Exercise instructions. From the first line of the data below, repeat each line exactly until you reach the line with "Predicted complex (target, then"; include that line too.

Data.
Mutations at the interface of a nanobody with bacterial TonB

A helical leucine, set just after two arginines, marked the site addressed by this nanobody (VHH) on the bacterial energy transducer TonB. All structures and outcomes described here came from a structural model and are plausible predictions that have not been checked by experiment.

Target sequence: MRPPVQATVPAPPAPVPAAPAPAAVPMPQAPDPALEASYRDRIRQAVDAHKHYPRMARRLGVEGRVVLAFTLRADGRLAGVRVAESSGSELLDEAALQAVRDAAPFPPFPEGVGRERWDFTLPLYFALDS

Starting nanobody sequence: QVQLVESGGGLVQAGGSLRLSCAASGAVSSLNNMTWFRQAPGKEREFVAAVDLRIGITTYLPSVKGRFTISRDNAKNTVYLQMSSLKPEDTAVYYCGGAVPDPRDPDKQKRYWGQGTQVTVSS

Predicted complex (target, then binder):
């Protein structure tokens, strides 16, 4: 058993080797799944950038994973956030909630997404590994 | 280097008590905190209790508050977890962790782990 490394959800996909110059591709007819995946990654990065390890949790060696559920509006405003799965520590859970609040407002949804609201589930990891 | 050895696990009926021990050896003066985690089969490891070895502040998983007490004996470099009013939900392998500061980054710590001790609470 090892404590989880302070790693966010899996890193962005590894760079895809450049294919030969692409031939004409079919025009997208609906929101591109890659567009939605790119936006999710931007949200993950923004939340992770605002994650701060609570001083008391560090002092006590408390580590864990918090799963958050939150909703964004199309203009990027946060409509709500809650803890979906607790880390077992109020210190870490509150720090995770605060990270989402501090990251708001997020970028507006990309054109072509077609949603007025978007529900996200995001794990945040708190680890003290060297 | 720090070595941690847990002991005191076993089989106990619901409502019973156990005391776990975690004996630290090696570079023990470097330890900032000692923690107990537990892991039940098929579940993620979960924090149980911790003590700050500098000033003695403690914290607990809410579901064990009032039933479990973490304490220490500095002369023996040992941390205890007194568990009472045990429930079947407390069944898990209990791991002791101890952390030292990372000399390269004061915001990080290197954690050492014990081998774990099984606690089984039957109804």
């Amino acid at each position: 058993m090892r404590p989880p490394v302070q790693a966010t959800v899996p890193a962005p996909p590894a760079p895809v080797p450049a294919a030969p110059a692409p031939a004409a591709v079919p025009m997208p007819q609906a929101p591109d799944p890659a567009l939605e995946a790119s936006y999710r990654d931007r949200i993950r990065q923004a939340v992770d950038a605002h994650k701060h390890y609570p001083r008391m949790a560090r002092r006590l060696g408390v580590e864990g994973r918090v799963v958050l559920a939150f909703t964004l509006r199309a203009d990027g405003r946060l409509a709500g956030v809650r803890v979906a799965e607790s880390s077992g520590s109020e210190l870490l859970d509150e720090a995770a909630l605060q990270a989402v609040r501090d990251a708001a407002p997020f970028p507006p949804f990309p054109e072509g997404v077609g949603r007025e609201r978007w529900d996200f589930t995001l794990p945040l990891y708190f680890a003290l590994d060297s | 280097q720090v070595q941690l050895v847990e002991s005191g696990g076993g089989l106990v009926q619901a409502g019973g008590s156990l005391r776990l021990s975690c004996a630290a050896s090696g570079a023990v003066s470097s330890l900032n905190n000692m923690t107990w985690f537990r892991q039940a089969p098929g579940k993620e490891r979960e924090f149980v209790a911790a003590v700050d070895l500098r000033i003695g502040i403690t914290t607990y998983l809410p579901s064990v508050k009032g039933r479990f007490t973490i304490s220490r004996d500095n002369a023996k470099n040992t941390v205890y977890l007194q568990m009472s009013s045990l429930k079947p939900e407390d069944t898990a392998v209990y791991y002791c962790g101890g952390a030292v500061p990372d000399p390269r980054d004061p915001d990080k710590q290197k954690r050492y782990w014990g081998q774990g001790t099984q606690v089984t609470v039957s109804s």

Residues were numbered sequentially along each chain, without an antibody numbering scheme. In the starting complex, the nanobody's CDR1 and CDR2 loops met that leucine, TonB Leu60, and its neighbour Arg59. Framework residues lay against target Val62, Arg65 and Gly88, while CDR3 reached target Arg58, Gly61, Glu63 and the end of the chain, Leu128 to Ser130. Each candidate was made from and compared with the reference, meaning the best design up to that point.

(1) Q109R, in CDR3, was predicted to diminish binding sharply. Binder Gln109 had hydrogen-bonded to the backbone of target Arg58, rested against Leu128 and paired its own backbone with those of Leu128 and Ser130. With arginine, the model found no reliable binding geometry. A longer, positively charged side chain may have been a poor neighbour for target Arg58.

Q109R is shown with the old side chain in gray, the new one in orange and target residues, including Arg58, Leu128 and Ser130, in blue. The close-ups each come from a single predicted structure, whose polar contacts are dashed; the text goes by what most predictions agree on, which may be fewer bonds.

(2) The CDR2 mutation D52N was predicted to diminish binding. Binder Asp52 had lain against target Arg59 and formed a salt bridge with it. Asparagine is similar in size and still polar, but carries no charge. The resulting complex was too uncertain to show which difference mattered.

Solution.
Mutations at the interface of a nanobody with bacterial TonB

A helical leucine, set just after two arginines, marked the site addressed by this nanobody (VHH) on the bacterial energy transducer TonB. All structures and outcomes described here came from a structural model and are plausible predictions that have not been checked by experiment.

Target sequence: MRPPVQATVPAPPAPVPAAPAPAAVPMPQAPDPALEASYRDRIRQAVDAHKHYPRMARRLGVEGRVVLAFTLRADGRLAGVRVAESSGSELLDEAALQAVRDAAPFPPFPEGVGRERWDFTLPLYFALDS

Starting nanobody sequence: QVQLVESGGGLVQAGGSLRLSCAASGAVSSLNNMTWFRQAPGKEREFVAAVDLRIGITTYLPSVKGRFTISRDNAKNTVYLQMSSLKPEDTAVYYCGGAVPDPRDPDKQKRYWGQGTQVTVSS

Predicted complex (target, then binder):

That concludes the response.